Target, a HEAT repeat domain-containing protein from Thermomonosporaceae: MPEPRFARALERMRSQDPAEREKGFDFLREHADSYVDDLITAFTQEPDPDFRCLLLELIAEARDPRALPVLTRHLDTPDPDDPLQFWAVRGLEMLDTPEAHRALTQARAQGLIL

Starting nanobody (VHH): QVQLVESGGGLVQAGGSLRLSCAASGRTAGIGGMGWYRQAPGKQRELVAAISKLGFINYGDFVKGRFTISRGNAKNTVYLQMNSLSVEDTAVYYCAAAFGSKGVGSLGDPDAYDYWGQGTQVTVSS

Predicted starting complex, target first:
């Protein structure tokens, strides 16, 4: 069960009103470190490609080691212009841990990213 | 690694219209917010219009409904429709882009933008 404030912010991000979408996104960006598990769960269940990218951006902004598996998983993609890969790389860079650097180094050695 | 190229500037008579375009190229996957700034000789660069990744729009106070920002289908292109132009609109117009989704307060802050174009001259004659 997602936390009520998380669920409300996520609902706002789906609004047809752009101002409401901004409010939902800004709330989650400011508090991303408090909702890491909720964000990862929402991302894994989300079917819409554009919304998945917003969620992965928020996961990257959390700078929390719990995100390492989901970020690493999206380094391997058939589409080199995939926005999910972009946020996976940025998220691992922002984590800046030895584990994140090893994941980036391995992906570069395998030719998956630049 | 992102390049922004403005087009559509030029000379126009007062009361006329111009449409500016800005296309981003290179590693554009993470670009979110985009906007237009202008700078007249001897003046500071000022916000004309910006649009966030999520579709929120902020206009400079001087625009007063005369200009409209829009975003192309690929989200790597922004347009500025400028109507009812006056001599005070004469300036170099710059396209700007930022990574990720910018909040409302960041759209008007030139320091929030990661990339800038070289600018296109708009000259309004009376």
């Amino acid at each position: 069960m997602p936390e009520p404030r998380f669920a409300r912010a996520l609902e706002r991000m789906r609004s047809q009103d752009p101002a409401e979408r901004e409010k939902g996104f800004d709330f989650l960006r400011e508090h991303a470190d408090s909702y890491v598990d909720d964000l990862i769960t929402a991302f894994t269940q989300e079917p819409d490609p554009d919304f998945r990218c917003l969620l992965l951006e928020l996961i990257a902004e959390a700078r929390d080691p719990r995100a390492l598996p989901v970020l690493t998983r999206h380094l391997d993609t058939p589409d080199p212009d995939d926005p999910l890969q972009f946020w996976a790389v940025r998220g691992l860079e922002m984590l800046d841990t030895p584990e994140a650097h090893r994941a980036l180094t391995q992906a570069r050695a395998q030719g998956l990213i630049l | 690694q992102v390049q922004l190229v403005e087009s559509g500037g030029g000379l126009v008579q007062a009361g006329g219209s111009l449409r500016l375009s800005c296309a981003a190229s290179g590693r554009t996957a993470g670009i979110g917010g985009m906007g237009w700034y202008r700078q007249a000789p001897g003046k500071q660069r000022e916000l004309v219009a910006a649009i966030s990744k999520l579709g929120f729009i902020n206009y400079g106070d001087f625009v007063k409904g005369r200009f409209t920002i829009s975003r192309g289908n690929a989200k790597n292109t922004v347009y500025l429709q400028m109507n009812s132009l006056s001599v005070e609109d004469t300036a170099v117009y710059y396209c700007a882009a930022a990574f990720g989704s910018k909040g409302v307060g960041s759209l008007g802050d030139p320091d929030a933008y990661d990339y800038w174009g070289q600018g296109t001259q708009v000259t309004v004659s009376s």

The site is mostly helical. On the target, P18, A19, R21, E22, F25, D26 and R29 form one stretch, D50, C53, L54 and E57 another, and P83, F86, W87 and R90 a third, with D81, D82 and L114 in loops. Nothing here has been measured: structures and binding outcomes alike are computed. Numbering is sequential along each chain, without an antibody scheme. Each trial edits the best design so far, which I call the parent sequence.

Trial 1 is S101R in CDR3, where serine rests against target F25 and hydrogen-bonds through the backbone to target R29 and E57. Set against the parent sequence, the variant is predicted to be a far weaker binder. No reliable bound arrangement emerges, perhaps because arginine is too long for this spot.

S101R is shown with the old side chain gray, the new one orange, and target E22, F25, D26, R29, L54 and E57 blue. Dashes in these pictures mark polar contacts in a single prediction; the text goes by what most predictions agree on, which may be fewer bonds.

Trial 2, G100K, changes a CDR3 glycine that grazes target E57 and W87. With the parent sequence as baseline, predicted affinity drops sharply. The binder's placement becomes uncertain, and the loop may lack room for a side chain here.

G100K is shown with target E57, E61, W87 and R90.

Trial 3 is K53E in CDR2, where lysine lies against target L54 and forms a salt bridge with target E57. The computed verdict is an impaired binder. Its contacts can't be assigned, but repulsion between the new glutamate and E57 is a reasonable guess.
☆ ☆ ☆ ☆ ☆ ☆ ☆
TASK >> For the string "which", search the preceding data and copy every line that includes it.

RESULT OF THE EXERCISE >>
The site is mostly helical. On the target, P18, A19, R21, E22, F25, D26 and R29 form one stretch, D50, C53, L54 and E57 another, and P83, F86, W87 and R90 a third, with D81, D82 and L114 in loops. Nothing here has been measured: structures and binding outcomes alike are computed. Numbering is sequential along each chain, without an antibody scheme. Each trial edits the best design so far, which I call the parent sequence.
S101R is shown with the old side chain gray, the new one orange, and target E22, F25, D26, R29, L54 and E57 blue. Dashes in these pictures mark polar contacts in a single prediction; the text goes by what most predictions agree on, which may be fewer bonds.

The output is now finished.